10 Movies Like ‘No Other Choice’

No Other Choice (2025)
No Other Choice (2025)

Here are Cinephile Corner’s 10 recommendations for movies like No Other Choice:

Mickey 17

Mickey 17 (2025)

Following up Parasite was never going to be easy for Bong Joon-ho. The 2019 film was a global phenomenon, breaking language barriers at the Academy Awards and cementing Bong as one of the most exciting directors of his generation. With Mickey 17, his first film since that historic win, he dives headfirst into sci-fi, adapting Edward Ashton’s 2022 novel Mickey7 with an all-star cast that includes Robert Pattinson, Naomi Ackie, Steven Yeun, Mark Ruffalo, and Toni Collette.

Read our full review of Mickey 17

Downsizing

Downsizing (2017)

While Downsizing boasts flashes of brilliance in its performances and premise, its uneven tone, muddled message, and narrative missteps ultimately leave Alexander Payne‘s 2017 satire feeling like a missed opportunity.

Read our full review of Downsizing

White Noise

White Noise (2022)

Don DeLillo’s 1985 novel White Noise has often been considered unfilmable. The postmodern classic grows more and more timely by the year, which may be the exact reason why acclaimed auteur Noah Baumbach decided to try his own hand at it. The source material is rich – mostly commenting on consumerism and global warming amid a fractured landscape between the media and internal families.

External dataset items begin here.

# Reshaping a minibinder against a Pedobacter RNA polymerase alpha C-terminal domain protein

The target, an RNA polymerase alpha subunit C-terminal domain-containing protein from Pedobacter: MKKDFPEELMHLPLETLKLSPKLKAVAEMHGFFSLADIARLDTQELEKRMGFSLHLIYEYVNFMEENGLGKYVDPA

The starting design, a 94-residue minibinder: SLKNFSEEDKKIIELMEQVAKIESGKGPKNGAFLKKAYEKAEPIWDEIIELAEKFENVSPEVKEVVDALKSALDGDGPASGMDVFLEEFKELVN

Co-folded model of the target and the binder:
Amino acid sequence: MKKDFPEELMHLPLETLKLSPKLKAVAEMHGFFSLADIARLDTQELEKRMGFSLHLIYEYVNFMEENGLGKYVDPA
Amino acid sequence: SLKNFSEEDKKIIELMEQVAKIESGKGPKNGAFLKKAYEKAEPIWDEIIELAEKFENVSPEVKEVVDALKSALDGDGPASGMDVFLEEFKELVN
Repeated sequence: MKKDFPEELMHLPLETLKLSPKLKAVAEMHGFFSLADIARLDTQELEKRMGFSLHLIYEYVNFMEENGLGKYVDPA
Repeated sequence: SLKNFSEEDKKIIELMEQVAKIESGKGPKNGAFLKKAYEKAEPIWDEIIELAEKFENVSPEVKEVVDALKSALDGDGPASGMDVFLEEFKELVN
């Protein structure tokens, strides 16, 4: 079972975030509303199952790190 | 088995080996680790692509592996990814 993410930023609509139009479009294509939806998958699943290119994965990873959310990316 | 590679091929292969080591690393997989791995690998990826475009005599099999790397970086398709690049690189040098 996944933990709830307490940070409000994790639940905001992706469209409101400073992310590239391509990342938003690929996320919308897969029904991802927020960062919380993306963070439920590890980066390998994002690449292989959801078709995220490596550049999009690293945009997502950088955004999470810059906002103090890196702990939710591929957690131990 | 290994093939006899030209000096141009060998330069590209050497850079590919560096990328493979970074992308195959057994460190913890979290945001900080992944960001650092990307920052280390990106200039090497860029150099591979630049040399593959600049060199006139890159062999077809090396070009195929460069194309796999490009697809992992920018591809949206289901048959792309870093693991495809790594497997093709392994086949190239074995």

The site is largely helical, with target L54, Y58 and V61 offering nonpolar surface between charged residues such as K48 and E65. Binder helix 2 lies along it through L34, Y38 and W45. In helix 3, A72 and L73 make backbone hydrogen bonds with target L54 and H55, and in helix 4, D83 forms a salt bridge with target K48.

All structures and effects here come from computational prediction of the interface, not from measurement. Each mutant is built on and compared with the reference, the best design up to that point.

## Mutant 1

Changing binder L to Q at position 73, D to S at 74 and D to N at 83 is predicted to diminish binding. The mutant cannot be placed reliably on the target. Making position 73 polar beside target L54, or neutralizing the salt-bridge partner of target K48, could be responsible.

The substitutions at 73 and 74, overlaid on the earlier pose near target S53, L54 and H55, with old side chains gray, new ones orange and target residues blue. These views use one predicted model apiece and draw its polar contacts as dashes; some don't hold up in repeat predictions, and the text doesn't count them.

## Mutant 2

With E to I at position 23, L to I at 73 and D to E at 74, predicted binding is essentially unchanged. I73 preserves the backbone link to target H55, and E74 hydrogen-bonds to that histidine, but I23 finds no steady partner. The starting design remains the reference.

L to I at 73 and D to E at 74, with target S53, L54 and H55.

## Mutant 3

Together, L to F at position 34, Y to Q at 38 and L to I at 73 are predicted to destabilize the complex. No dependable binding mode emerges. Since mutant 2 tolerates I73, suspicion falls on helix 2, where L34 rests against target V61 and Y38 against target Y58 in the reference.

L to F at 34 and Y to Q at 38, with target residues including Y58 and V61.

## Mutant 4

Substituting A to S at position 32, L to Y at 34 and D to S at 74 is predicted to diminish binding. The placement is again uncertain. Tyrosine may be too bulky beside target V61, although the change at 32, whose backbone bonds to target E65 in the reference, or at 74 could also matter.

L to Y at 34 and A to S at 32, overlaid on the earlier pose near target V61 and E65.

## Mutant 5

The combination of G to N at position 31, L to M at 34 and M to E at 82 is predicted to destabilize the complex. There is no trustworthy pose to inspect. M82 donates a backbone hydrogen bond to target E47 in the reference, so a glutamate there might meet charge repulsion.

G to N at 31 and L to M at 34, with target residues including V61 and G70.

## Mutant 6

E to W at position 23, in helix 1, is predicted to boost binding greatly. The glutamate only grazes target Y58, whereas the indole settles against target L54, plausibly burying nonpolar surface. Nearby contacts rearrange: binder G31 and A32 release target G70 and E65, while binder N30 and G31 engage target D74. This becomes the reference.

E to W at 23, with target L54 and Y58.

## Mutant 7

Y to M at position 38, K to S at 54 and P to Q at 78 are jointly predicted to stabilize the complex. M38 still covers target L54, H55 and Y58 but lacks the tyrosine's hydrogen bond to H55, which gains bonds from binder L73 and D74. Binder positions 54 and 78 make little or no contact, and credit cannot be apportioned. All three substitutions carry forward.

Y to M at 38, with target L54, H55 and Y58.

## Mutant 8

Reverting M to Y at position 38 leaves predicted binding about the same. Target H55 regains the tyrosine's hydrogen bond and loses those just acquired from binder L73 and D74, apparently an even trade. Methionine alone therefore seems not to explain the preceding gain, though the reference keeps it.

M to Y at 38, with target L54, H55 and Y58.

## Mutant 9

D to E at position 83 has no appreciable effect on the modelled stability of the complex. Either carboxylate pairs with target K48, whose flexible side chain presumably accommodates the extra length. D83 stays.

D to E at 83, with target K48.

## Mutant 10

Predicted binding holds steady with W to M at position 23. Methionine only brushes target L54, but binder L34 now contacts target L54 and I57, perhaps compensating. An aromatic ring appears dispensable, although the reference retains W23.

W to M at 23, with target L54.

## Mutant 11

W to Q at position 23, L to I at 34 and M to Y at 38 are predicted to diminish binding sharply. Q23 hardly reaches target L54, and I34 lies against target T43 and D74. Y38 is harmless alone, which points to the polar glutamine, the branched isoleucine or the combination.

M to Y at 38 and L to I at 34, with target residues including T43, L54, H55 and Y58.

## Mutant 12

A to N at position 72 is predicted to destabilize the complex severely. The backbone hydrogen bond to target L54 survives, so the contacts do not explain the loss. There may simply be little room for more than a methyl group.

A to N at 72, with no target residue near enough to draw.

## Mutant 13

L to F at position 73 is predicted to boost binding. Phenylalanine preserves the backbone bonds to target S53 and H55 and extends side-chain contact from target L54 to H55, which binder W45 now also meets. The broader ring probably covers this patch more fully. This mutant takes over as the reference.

As you can imagine, some pretty weighty material that’s difficult to precisely package together in the span of two hours.

Read our full review of White Noise

Friendship

Friendship (2025)

Friendship is one of the more unique comedies of 2025—a weird, squirm-inducing, unexpectedly affecting film that feels true to its title in all the worst (and best) ways. It’s another feather in A24’s cap for championing daring, off-kilter voices in comedy. If you’re in tune with Tim Robinson’s specific wavelength, it’s a must-watch.

Read our full review of Friendship

Parasite

Parasite (2019)

Every few years, I revisit Parasite and find myself wondering if I’ve been underrating it. It’s a movie that feels so omnipresent in conversations about the best movies of the 21st century that it’s easy to take its greatness for granted. But every rewatch reminds me exactly why Bong Joon-ho’s international juggernaut remains one of the most important films of the last decade—both as a razor-sharp thriller and a scathing critique of class dynamics that continues to feel disturbingly relevant.

Read our full review of Parasite

Decision to Leave

Decision to Leave (2022)

Park Chan-wook deserves all the credit he’s getting for Decision to Leave – a film the relies heavily on a master filmmaker working at his best. Although it isn’t as violent or abrasive as his past gems, Decision to Leave still finds its pocket in a filmography full of clever material.

Read our full review of Decision to Leave

Eddington

Eddington (2025)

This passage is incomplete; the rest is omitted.